By 2016, government and consumer spending and investments will contribute more to growth than exports for the first time since the credit crunch, the bank said.
“The Dutch economy seems slowly to be throwing off the yoke of the credit crisis,” the bank said in its report.
It said a plan by European Commission President Jean-Claude Juncker to boost investment across Europe may lift growth.
Last month, Dutch central bank governor Klaus Knot, long known as a deficit hawk, said countries with the fiscal space to do so should invest more in infrastructure.
The economy should be further helped by a recovery in the housing market, which is expected to regain a quarter of the value it has lost since the financial crisis by 2017.
The Dutch economy was forecast to grow 1.2 percent in 2015 and 1.5 percent in 2016, returning output to the level it had reached in 2008, when the financial crisis hit. Six months ago, the bank had forecast 1.6 percent growth in both years.
Growth could be stronger if the Juncker plan and other stimulus plans pay off, the bank said, reaching 1.5 percent next year and 2.2 percent in 2016.
The growth forecast for 2014 was raised from the 0.2 percent expected six months ago. A sharp contraction caused by lower gas sales in the first quarter turned out to be less severe than initially expected.
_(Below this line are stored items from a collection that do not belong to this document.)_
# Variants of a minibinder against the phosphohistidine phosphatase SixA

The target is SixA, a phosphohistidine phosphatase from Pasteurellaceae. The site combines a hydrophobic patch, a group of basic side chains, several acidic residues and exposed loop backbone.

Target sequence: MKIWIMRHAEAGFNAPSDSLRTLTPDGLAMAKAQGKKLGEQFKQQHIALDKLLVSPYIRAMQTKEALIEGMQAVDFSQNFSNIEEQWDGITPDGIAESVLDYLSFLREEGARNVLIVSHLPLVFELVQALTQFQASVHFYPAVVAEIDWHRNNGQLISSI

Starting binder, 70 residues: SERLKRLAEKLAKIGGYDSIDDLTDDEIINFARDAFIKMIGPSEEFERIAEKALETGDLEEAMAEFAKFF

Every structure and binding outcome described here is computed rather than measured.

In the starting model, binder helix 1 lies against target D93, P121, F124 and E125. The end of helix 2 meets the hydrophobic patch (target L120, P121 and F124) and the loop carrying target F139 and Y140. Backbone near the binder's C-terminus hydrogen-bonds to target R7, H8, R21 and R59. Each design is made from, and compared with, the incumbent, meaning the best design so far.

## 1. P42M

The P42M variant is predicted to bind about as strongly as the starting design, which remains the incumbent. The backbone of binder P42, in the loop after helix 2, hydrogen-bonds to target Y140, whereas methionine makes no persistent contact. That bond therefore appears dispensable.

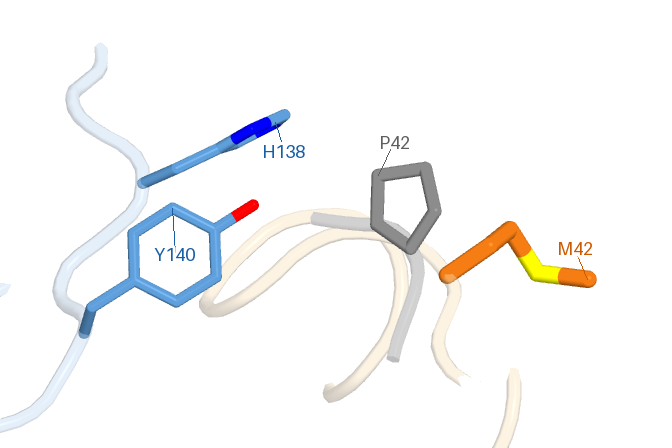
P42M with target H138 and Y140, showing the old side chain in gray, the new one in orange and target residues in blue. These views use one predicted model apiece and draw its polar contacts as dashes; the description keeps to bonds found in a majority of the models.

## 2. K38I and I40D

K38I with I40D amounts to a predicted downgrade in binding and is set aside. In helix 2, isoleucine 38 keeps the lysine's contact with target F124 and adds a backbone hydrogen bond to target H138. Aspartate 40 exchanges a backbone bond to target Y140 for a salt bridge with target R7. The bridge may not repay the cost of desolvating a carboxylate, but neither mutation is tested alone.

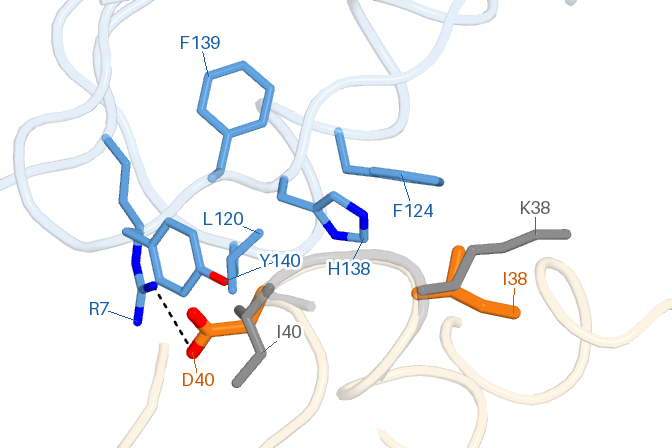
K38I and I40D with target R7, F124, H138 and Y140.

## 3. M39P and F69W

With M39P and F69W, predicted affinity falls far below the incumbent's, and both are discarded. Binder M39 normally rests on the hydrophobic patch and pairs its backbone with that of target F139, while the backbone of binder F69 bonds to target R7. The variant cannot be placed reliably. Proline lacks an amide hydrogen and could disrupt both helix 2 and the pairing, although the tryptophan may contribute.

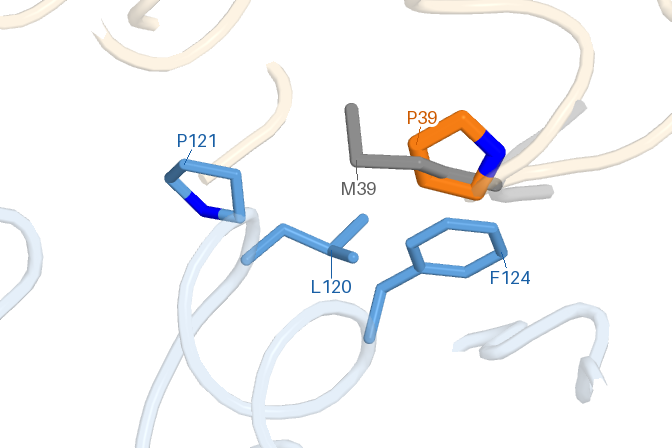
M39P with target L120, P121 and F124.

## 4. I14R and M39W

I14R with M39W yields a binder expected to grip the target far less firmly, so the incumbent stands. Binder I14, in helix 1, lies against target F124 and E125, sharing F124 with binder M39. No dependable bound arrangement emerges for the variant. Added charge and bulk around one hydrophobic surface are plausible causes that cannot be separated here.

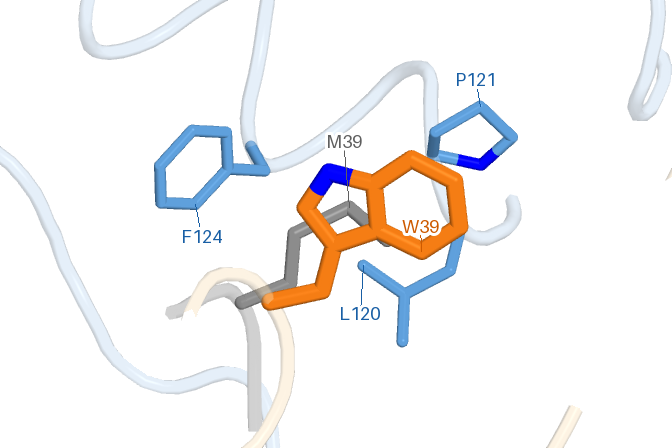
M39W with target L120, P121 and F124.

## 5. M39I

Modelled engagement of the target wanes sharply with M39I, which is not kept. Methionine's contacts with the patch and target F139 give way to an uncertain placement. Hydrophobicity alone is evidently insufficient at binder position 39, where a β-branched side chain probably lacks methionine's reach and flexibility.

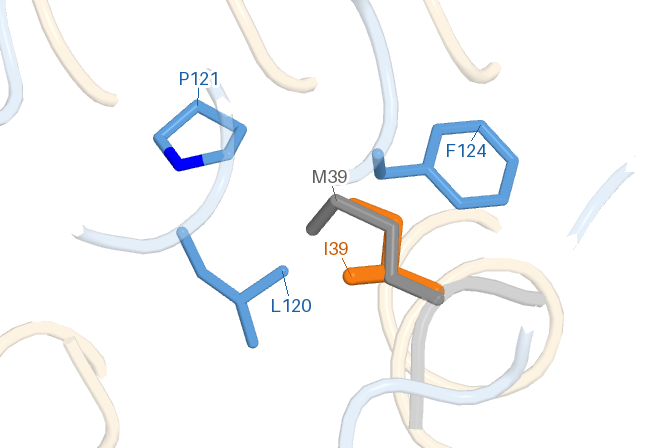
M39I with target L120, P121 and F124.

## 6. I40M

Inflation is expected to remain low, rising from 0.4 percent in 2014 to 1 percent in 2016.
House prices, which have fallen 20 percent since 2008, are expected to rise 2.1 percent next year and 3.2 percent in 2016.
The budget deficit will remain comfortably below the European Union’s ceiling of 3 percent of gross domestic product, falling from 2.4 percent in 2014 to 1.8 percent in 2016.